Il y a enfin des actes d’inhumation douteux dans lesquels il est noté que les sacrements ont été administrés à des individus manifestement protestants. S’agit-il de complaisance du curé qui connaît bien ses paroissiens et ne veut pas de vagues dans sa paroisse (et pas d’ennuis avec son évêque) ou bien s’agit-il d’un compromis accepté par la famille pour que le défunt ait une sépulture comme tout le monde ? Difficile de répondre, toujours est-il que l’acte d’inhumation n’est pas suffisant pour affirmer la religion du défunt.

Les abjurations

Il y a encore les abjurations, peu nombreuses, qui attestent du protestantisme des individus jusqu’à une certaine date. L’abjuration peut être obtenue par divers moyens de pression, dont financiers, par des tracasseries infinies. Elle peut être aussi motivée par la volonté d’entrer dans une famille catholique, voire par le désir d’exercer certaines charges, comme celles de notaire, de chirurgien ou d’huissier.
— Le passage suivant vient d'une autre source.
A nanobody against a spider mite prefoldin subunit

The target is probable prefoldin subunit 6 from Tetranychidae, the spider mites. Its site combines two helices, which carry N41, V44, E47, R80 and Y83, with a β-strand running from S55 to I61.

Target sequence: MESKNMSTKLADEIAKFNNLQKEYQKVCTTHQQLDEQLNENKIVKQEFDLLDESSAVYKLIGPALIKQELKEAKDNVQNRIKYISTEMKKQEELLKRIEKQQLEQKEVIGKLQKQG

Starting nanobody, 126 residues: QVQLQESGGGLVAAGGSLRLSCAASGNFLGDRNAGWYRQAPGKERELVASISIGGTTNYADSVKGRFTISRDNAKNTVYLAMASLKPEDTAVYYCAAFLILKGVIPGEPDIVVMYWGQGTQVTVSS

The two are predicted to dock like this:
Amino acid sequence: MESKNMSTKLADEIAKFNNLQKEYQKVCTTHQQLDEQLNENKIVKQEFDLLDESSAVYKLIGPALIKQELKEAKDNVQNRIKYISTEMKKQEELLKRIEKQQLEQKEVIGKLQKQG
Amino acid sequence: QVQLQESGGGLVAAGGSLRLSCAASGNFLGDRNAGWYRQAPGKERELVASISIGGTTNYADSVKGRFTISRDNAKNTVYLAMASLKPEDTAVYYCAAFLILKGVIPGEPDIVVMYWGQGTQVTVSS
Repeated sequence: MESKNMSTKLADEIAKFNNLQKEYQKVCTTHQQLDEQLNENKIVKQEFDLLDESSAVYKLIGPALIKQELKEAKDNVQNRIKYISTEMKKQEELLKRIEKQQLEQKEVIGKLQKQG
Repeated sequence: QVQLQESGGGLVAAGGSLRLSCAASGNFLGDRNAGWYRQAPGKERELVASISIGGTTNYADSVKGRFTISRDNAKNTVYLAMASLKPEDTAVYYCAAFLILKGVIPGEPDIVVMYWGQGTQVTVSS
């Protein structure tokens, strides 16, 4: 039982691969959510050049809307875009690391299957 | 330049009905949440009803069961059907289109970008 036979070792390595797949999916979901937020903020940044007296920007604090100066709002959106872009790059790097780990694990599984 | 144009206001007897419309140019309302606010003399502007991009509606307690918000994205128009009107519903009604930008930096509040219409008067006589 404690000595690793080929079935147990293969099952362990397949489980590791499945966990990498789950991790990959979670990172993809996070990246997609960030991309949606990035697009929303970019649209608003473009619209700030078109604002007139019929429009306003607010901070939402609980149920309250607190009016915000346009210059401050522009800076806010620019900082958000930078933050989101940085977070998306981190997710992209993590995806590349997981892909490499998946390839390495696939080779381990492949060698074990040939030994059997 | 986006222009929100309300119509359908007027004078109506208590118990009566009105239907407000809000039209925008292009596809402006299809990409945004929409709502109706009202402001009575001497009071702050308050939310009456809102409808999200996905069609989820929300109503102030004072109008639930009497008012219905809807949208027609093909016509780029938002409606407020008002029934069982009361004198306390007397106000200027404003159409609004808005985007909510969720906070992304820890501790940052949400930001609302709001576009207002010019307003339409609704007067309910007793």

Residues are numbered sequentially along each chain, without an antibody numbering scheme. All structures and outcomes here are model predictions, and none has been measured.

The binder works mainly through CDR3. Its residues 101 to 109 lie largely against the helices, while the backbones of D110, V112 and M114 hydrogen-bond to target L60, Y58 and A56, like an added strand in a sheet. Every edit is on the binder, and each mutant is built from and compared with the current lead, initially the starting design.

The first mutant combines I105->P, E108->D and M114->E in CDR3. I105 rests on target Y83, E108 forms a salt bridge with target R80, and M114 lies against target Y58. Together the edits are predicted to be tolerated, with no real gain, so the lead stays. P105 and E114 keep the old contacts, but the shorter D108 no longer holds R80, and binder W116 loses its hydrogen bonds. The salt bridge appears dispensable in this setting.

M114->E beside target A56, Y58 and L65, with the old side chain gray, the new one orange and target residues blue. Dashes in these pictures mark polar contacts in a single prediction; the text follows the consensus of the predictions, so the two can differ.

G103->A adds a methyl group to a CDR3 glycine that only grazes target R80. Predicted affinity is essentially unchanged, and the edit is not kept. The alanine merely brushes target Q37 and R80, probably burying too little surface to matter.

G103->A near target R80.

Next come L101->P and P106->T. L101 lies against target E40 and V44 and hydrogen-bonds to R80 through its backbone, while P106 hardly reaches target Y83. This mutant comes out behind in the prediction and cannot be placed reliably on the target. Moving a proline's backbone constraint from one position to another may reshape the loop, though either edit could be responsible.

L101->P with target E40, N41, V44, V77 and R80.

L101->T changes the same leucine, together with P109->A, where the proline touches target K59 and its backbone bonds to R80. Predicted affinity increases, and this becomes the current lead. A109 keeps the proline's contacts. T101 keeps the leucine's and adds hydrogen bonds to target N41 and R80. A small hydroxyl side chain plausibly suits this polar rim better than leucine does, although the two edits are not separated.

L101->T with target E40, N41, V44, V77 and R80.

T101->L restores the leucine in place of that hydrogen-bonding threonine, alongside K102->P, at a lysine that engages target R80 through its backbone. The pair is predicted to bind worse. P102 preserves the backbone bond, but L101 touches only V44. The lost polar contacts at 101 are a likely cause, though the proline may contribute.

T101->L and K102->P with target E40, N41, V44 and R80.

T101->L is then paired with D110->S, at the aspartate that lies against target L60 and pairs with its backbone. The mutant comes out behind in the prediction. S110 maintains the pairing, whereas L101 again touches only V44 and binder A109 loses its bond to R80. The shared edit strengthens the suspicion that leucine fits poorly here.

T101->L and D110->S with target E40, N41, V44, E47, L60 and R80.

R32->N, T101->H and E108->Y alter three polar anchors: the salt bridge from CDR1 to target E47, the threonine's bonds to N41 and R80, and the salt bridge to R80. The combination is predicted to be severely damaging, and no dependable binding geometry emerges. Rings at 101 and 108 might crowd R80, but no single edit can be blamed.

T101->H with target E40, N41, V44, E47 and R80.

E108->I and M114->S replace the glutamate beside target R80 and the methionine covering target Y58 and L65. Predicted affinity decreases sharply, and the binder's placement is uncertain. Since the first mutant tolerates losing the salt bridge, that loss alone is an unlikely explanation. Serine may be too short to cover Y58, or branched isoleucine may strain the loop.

L’abjuration obtenue sous la contrainte, est parfois suivie d’émigration, souvent de relaps, malgré les peines infamantes liées à ce dernier fait.

Les professions

Il y a enfin les professions. Le métier de colporteur, de marchand ambulant est à regarder avec une attention particulière. Il s’agit là de métiers qui ont beaucoup servi à faire circuler des livres interdits (dont la Bible). Plus récemment, à partir de la Révolution, les actes indiquent la profession des individus et quand on trouve un pasteur il est clair que l’on est en présence d’un protestant, dont les enfants seront également protestants.


Il est difficile avec trois cents ans de recul de peser la profondeur de la foi des uns et des autres. A force de fréquenter les actes, on se fait néanmoins une idée sur ceux qui étaient des militants et qui ont perdu leur vie sur des bûchers ; ceux qui ont pris des risques pour eux, leur famille et leurs biens et qui ont tout quitté pour tenter l’aventure de la liberté de conscience dans l’émigration ; ceux qui sont restés, qui ont courbé l’échine sous la tempête, mais qui ont gardé et transmis leur foi à leurs descendants ; ceux qui pour quelques avantages matériels ont tourné le dos à leur famille, à la foi de leurs pères…. Ils font tous partie de cette petite histoire de la Picardie.